▶ **Source information**:
[Start of section]

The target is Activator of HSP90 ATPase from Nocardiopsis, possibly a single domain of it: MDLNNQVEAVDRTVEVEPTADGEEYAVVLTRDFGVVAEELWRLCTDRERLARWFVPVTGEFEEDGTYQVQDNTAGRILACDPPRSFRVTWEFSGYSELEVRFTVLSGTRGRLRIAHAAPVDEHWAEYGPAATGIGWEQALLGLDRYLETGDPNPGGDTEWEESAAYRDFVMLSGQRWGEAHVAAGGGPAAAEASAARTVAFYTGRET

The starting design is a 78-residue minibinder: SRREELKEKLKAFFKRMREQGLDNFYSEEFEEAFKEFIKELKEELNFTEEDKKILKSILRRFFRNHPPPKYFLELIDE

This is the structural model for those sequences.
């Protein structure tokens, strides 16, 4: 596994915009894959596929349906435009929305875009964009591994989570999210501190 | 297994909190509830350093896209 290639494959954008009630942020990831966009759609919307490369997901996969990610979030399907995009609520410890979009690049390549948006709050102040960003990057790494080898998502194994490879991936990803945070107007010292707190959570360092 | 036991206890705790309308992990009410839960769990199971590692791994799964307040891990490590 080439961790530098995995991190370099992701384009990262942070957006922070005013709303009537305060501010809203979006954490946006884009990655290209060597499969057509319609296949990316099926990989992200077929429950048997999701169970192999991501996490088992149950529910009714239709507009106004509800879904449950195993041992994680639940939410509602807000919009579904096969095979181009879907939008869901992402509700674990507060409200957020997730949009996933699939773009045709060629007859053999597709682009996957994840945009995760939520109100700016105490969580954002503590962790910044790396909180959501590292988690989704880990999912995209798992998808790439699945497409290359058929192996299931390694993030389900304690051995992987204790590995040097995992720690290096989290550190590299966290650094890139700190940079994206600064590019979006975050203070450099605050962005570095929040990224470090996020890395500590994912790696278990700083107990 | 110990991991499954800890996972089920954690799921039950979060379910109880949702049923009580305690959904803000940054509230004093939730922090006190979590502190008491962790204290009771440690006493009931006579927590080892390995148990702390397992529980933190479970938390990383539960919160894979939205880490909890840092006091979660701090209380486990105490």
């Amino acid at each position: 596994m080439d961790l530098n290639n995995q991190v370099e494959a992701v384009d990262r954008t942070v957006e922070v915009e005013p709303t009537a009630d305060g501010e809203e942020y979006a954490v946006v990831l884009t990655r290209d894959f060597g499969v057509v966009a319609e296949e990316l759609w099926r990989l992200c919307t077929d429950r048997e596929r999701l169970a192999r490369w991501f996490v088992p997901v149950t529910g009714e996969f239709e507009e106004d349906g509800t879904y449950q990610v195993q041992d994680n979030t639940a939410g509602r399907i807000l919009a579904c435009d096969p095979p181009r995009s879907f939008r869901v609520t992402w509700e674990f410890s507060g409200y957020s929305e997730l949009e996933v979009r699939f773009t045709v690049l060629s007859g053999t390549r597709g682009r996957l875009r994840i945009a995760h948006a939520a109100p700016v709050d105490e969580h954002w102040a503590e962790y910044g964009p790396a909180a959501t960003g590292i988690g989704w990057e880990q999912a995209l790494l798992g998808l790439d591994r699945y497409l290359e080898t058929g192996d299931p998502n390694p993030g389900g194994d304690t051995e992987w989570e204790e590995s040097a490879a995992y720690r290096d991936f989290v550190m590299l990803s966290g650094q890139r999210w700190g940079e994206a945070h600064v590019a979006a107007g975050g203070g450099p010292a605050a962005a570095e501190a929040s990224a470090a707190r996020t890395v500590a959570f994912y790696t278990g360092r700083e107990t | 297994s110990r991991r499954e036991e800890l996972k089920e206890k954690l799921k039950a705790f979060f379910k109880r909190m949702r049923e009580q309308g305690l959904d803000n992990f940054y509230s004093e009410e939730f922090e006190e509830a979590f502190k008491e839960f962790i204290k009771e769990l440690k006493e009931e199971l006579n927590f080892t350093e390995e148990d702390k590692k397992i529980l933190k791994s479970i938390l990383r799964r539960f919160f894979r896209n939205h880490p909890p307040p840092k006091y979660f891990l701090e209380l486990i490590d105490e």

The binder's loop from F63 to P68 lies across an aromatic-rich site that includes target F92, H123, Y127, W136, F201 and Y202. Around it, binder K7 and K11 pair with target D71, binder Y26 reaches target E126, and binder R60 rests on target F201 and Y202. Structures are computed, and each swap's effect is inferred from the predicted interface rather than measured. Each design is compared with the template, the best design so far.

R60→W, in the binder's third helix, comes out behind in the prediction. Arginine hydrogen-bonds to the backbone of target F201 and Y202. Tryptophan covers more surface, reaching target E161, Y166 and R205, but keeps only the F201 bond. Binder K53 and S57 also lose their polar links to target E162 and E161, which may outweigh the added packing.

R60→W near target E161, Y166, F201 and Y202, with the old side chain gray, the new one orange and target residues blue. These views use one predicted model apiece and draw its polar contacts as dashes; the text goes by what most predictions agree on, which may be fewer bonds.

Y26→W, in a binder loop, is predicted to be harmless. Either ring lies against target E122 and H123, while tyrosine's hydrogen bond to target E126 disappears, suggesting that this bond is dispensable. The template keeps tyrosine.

[End of section]

▶ **Task description**: Reproduce exactly, and with no other material, the lines between those holding "The starting design" and "structure tokens, strides", inclusive.

▶ **Answer box**:
The starting design is a 78-residue minibinder: SRREELKEKLKAFFKRMREQGLDNFYSEEFEEAFKEFIKELKEELNFTEEDKKILKSILRRFFRNHPPPKYFLELIDE

This is the structural model for those sequences.
């Protein structure tokens, strides 16, 4: 596994915009894959596929349906435009929305875009964009591994989570999210501190 | 297994909190509830350093896209 290639494959954008009630942020990831966009759609919307490369997901996969990610979030399907995009609520410890979009690049390549948006709050102040960003990057790494080898998502194994490879991936990803945070107007010292707190959570360092 | 036991206890705790309308992990009410839960769990199971590692791994799964307040891990490590 080439961790530098995995991190370099992701384009990262942070957006922070005013709303009537305060501010809203979006954490946006884009990655290209060597499969057509319609296949990316099926990989992200077929429950048997999701169970192999991501996490088992149950529910009714239709507009106004509800879904449950195993041992994680639940939410509602807000919009579904096969095979181009879907939008869901992402509700674990507060409200957020997730949009996933699939773009045709060629007859053999597709682009996957994840945009995760939520109100700016105490969580954002503590962790910044790396909180959501590292988690989704880990999912995209798992998808790439699945497409290359058929192996299931390694993030389900304690051995992987204790590995040097995992720690290096989290550190590299966290650094890139700190940079994206600064590019979006975050203070450099605050962005570095929040990224470090996020890395500590994912790696278990700083107990 | 110990991991499954800890996972089920954690799921039950979060379910109880949702049923009580305690959904803000940054509230004093939730922090006190979590502190008491962790204290009771440690006493009931006579927590080892390995148990702390397992529980933190479970938390990383539960919160894979939205880490909890840092006091979660701090209380486990105490």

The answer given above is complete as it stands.